The next sports to be added will be men's and women's swimming & diving and men's volleyball, all in 2025–26.

== Sports sponsored ==

| Men's sports | Women's sports |
| Baseball | Basketball |
| Basketball | Cheer and Stunt |
| Cross country | Cross country |
| eSports | Golf |
| Football | Soccer |
| Golf | Softball |
| Soccer | Swimming & diving (in 2025–26) |
| Swimming & diving (in 2025–26) | Tennis |
| Tennis | Track and field^{†} |
| Track and field^{†} | Volleyball |
| Volleyball (in 2025–26) |  |
† – Track and field includes both indoor and outdoor

===Football===

The Bearcats football team is currently coached by Paul Hansen. Hansen is the 10th head football coach in Southwest Baptist University history.

===Men's basketball===
The Bearcats men's basketball team is currently under the direction of Clark Sheehy. Sheehy took over in 2014. He was previously coach at John Brown University in Arkansas.

===Softball===
The Bearcats softball team appeared in one Women's College World Series in 1971.
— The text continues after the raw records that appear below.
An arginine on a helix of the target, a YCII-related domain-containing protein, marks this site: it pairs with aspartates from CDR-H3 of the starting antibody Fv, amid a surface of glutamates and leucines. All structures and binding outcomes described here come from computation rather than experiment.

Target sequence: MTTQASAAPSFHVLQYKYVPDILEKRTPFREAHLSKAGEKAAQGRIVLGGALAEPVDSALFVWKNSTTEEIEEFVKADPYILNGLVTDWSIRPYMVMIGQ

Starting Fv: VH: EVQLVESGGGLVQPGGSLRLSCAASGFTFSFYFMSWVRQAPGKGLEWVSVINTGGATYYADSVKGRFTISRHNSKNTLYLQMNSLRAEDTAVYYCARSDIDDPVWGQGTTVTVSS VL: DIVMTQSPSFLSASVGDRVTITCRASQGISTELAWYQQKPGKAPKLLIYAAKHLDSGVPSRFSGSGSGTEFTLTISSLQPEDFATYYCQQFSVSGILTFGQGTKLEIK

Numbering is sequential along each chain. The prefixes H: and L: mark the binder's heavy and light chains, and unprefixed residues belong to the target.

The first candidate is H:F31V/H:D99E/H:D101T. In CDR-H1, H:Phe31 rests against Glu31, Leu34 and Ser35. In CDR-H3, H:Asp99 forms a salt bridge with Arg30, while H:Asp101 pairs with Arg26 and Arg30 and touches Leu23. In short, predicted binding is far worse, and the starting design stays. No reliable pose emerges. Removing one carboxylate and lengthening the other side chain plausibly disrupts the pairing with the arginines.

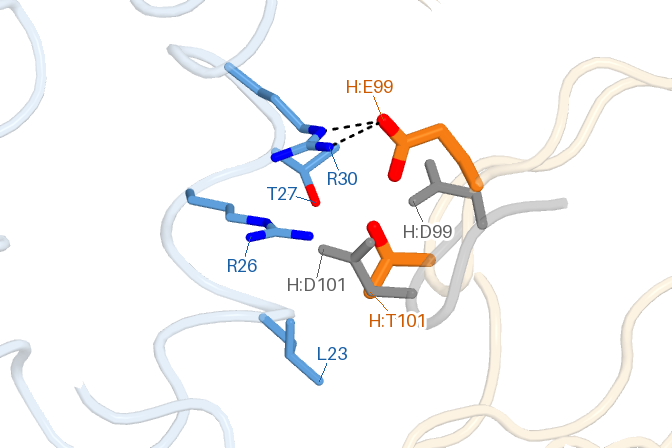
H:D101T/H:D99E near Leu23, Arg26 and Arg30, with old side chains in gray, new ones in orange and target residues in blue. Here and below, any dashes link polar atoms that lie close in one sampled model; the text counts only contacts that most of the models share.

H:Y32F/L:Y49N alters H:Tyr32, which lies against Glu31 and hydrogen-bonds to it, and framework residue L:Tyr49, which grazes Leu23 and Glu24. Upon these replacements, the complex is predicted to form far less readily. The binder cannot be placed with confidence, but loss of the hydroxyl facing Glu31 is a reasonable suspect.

==National championships==
===Team===

| Sport | Association | Division | Year | Runner-up | Score |
|---|---|---|---|---|---|
| Men's Tennis (1) | NAIA (1) | Single (1) | 1984 | Lander | 29–28 |

==Athletic facilities==
- Plaster Stadium, is the home of the SBU Bearcat football team. The stadium was completed in 1985 and named in respect to Robert W. Plaster for his significant contribution towards the facility. Plaster is a businessman from Lebanon, Missouri. Some renovations include the field being re-turfed in 1988 and lights being installed in 1998.
- Robert W. Plaster Athletic Center, holds the football coaching staff offices, athletic meeting rooms, athletic training room, banquet room, weight room, and football locker room. Also, the athletic center provides an outside balcony for guest to watch a SBU football game. The facility was completed in 2001 from the major contribution of Robert W. Plaster.
- Jane and Ken Meyer Sports and Wellness Center, is home of the Bearcat men's basketball, women's basketball, and volleyball teams. The facility was built in 2004. The Sports Arena holds seating for 2,800 fans. The court is named in honor of Springfield, Mo businessman John Q. Hammons. The center houses Intramural Basketball and Volleyball Courts, Natatorium, Fitness Room, Weight Room, Indoor Walking or Jogging Track, Racquetball Courts, Rock Climbing Wall, Sports Café, Aerobic Room, Health and Physical Education Classrooms, Faculty and Athletic Offices, Athletic Training Room, and Citizen's Memorial Hospital Sports Medicine Clinic. Jane and Ken Meyer were the major contributors towards Sports and Wellness Center Project. The Natatorium is used for swimming classes, aquatic exercises, scuba classes, and for recreational use by SBU students, faculty, and staff. The Natatorium was funded by student activity fees and built in 1985. The Olympic size pool holds six lanes and has a one-meter diving board.
- John A. Bryant Tennis Center, is where the SBU men's and women's tennis teams compete. The Center was completed in 2000 and is composed of six side by side courts. Since the new facility opened SBU has hosted three NCAA Tournaments. Also, the courts are open to SBU students, faculty, staff, and the Bolivar community. The Center is named in admiration for John A. Bryant's long time service to SBU Tennis program.
- Dodson Field, is home of the Bearcat baseball team. The field was renovated in 2005 with new dugouts, new netting behind home plate, and concrete walls between the dugouts. Dodson field provides large dugouts, a grass infield, and Major League field dimensions. The field is named after James W. Dodson.
- SBU Softball Field, is where the SBU softball team play their home games. The field received some renovations in 2005 to improve the playing surface.
- SBU Soccer Field, is where the Men's and Women's soccer team hosts their opponents. The field is adjacent to Dodson Field and the SBU softball field. In 2003, overhangs for the benches were built on the south side of the field and a new scoreboard was constructed.